Table of Contents
Molecular Biology International
Volume 2012, Article ID 141732, 11 pages
Review Article

RASSF Signalling and DNA Damage: Monitoring the Integrity of the Genome?

Department of Oncology, The Gray Institute, University of Oxford, Roosevelt Drive, Oxford OX3 7DQ, UK

Received 3 November 2011; Accepted 27 January 2012

Academic Editor: Geoffrey J. Clark

Copyright © 2012 Simon F. Scrace and Eric O'Neill. This is an open access article distributed under the Creative Commons Attribution License, which permits unrestricted use, distribution, and reproduction in any medium, provided the original work is properly cited.
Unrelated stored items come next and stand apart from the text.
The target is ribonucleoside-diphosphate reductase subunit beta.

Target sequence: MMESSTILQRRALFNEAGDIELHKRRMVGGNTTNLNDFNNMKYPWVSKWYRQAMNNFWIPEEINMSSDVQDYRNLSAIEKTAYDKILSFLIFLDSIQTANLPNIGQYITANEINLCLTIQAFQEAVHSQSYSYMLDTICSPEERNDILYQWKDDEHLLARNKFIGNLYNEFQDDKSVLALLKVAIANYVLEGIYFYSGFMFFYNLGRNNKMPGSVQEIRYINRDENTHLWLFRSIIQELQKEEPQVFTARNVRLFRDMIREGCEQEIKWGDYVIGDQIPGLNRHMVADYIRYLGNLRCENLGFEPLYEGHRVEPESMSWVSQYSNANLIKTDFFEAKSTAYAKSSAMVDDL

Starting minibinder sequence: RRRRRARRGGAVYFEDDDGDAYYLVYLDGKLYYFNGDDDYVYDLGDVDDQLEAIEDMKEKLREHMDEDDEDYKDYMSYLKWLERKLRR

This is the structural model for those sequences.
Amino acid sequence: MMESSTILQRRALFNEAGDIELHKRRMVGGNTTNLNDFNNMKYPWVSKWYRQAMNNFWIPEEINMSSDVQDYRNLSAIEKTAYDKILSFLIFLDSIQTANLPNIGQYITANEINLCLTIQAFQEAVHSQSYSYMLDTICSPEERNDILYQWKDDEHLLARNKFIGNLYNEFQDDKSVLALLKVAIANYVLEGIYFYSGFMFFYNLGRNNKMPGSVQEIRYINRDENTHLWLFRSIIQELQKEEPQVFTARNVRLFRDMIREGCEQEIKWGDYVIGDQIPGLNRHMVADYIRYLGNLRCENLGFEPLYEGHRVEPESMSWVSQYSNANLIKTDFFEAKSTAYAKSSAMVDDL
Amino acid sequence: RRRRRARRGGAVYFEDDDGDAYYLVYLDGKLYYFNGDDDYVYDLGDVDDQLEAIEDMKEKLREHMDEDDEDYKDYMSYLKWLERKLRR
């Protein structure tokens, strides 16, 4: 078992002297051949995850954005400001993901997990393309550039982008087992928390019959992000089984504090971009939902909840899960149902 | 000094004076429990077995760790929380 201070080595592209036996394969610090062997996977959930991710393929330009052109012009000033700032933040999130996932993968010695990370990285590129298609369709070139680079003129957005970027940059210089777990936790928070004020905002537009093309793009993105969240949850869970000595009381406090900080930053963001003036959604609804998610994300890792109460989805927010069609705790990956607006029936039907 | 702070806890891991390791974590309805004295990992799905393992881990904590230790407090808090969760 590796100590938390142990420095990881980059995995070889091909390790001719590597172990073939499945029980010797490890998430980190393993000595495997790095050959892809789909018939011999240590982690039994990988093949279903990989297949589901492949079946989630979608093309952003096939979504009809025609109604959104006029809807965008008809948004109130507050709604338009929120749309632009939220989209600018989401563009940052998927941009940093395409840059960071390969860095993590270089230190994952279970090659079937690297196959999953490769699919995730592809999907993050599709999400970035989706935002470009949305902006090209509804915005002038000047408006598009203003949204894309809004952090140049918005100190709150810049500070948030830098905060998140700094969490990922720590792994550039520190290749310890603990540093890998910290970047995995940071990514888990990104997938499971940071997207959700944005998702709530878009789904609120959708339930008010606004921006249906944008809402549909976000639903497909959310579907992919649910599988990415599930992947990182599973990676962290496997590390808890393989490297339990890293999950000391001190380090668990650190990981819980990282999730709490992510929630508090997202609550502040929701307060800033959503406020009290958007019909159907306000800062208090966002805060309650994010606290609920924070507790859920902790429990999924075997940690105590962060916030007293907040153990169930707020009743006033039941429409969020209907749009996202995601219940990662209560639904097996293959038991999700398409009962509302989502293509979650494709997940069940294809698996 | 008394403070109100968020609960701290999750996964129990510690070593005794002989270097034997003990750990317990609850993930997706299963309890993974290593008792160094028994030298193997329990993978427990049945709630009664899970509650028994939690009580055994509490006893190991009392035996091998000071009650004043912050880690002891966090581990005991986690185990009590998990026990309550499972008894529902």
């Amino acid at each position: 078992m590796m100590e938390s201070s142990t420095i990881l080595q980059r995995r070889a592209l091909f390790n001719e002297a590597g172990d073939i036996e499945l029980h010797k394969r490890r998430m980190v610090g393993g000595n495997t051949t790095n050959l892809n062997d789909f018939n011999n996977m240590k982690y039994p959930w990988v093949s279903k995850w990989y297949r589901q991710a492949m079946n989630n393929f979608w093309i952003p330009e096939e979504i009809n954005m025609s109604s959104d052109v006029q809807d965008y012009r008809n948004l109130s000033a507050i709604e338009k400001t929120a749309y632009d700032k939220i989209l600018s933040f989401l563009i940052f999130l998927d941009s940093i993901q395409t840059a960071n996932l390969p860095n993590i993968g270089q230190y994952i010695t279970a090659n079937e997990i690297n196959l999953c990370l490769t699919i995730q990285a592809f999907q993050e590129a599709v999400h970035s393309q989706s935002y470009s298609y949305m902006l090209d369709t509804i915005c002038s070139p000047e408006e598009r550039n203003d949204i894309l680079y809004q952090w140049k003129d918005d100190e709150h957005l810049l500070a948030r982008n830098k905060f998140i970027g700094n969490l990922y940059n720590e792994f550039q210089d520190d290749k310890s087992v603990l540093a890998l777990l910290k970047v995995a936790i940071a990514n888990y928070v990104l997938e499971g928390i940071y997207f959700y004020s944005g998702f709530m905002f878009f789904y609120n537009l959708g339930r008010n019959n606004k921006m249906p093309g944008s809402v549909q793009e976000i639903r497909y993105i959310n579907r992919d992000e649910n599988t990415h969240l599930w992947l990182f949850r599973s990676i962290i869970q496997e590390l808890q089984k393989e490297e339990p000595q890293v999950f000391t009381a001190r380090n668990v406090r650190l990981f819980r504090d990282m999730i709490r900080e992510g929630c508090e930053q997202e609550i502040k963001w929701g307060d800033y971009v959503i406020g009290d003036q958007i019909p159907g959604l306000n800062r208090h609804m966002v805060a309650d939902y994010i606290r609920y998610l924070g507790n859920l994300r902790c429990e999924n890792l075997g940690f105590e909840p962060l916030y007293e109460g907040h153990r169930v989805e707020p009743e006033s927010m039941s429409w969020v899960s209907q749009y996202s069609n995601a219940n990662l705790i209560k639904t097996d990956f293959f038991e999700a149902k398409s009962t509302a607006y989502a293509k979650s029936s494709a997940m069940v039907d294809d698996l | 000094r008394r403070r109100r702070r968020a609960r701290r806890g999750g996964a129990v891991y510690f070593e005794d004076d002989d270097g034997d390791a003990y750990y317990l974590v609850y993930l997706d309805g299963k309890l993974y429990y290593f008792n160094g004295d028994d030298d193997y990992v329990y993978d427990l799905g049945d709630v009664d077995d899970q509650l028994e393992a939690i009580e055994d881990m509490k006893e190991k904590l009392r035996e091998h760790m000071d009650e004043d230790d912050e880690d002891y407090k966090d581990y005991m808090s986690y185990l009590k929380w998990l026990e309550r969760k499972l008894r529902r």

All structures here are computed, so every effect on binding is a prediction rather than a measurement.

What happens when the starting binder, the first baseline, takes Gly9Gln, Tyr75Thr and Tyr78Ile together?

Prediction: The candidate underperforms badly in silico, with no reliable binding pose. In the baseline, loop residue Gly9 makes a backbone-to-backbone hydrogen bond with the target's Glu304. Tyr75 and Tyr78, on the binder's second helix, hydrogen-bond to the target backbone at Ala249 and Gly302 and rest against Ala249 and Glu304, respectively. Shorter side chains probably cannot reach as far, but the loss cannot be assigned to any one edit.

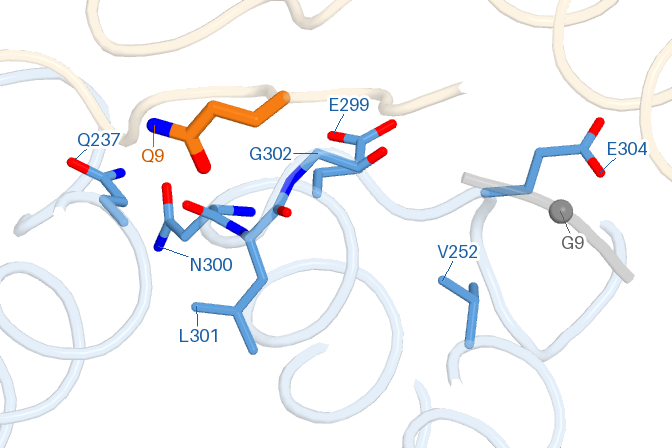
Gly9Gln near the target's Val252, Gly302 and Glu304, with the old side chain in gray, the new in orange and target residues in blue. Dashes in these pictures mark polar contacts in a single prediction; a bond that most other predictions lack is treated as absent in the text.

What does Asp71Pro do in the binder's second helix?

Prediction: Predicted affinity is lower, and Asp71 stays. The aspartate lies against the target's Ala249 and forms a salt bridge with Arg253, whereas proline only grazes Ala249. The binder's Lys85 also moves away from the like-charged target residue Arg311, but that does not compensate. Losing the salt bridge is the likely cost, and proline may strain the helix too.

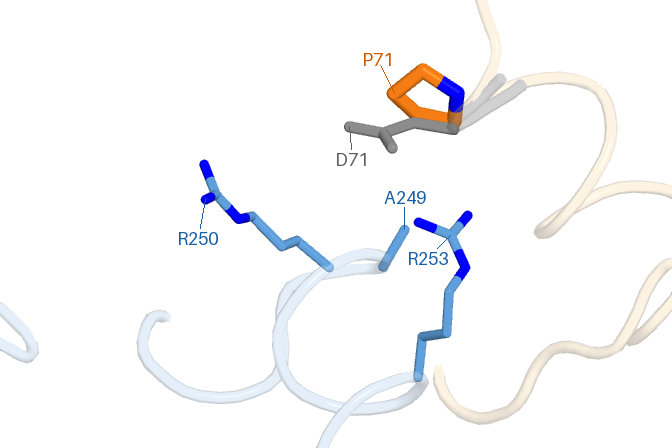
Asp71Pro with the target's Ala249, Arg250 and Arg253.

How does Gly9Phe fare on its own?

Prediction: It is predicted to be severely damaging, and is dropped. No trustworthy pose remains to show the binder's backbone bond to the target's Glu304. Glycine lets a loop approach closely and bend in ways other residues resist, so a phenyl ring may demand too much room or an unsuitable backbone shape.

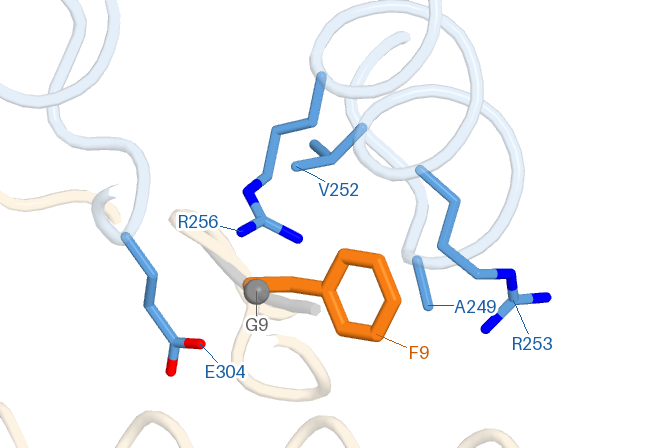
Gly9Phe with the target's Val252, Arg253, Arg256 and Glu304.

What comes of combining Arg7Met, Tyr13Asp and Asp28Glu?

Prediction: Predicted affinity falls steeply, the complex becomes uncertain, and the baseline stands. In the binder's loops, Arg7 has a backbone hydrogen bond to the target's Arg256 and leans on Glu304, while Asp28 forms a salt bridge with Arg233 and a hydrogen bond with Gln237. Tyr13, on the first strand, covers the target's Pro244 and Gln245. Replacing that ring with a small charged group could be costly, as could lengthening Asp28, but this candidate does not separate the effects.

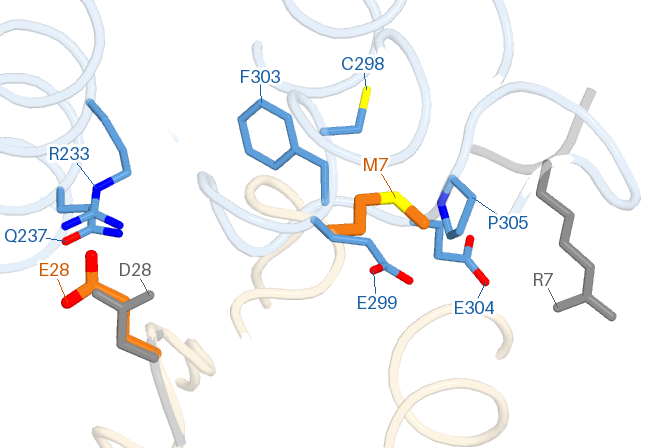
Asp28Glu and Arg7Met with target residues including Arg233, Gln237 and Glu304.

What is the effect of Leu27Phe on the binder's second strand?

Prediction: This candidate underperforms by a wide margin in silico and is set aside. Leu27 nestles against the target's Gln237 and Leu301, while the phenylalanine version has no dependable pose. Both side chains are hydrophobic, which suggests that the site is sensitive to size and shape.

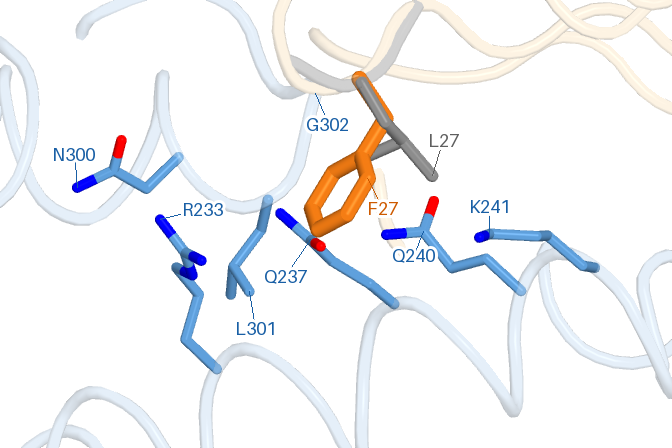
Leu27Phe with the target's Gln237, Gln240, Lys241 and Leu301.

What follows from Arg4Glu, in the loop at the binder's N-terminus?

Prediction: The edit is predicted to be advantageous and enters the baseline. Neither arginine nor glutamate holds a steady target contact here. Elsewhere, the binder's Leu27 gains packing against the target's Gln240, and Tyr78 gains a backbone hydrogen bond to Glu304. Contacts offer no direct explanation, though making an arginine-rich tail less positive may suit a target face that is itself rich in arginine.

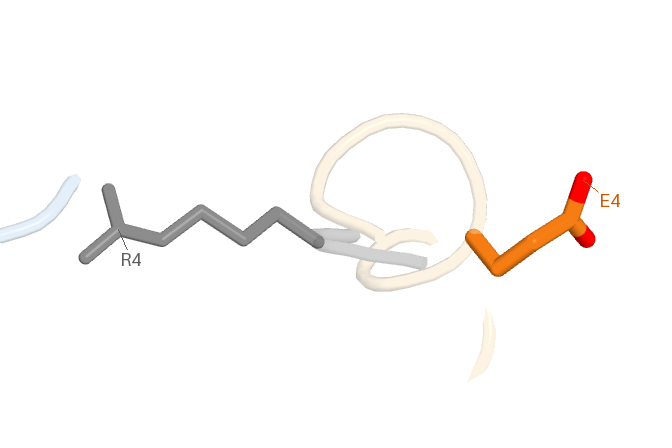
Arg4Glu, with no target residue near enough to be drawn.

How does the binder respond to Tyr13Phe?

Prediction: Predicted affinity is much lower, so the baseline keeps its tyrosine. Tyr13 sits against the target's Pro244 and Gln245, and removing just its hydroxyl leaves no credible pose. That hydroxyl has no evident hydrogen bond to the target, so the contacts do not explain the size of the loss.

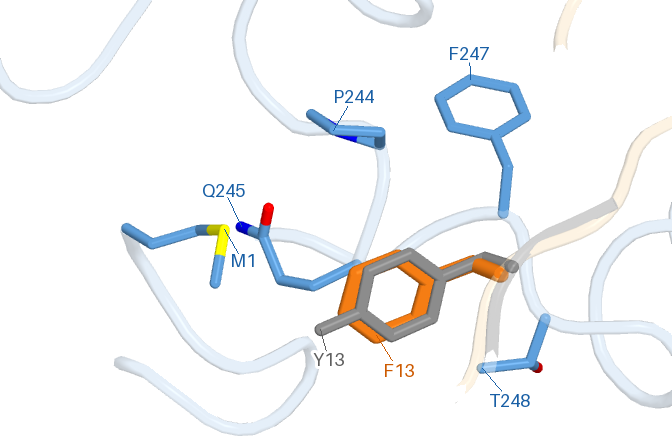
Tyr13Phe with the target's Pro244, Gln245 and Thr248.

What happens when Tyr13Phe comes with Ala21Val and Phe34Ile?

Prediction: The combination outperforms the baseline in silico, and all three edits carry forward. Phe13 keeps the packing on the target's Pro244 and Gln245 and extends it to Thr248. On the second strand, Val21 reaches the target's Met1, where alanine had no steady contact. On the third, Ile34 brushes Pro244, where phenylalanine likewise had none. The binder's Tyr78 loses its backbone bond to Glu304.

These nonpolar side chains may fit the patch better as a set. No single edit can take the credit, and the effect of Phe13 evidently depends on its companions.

The RASSF family of proteins has been extensively studied in terms of their genetics, structure and function. One of the functions that has been increasingly studied is the role of the RASSF proteins in the DNA damage response. Surprisingly, this research, which encompasses both the classical and N-terminal RASSF proteins, has revealed an involvement of the RASSFs in oncogenic pathways as well as the more familiar tumour suppressor pathways usually associated with the RASSF family members. The most studied protein with respect to DNA damage is RASSF1A, which has been shown, not only to be activated by ATM, a major regulator of the DNA damage response, but also to bind to and activate a number of different pathways which all lead to and feedback from the guardian of the genome, p53. In this review we discuss the latest research linking the RASSF proteins to DNA damage signalling and maintenance of genomic integrity and look at how this knowledge is being utilised in the clinic to enhance the effectiveness of traditional cancer therapies such as radiotherapy.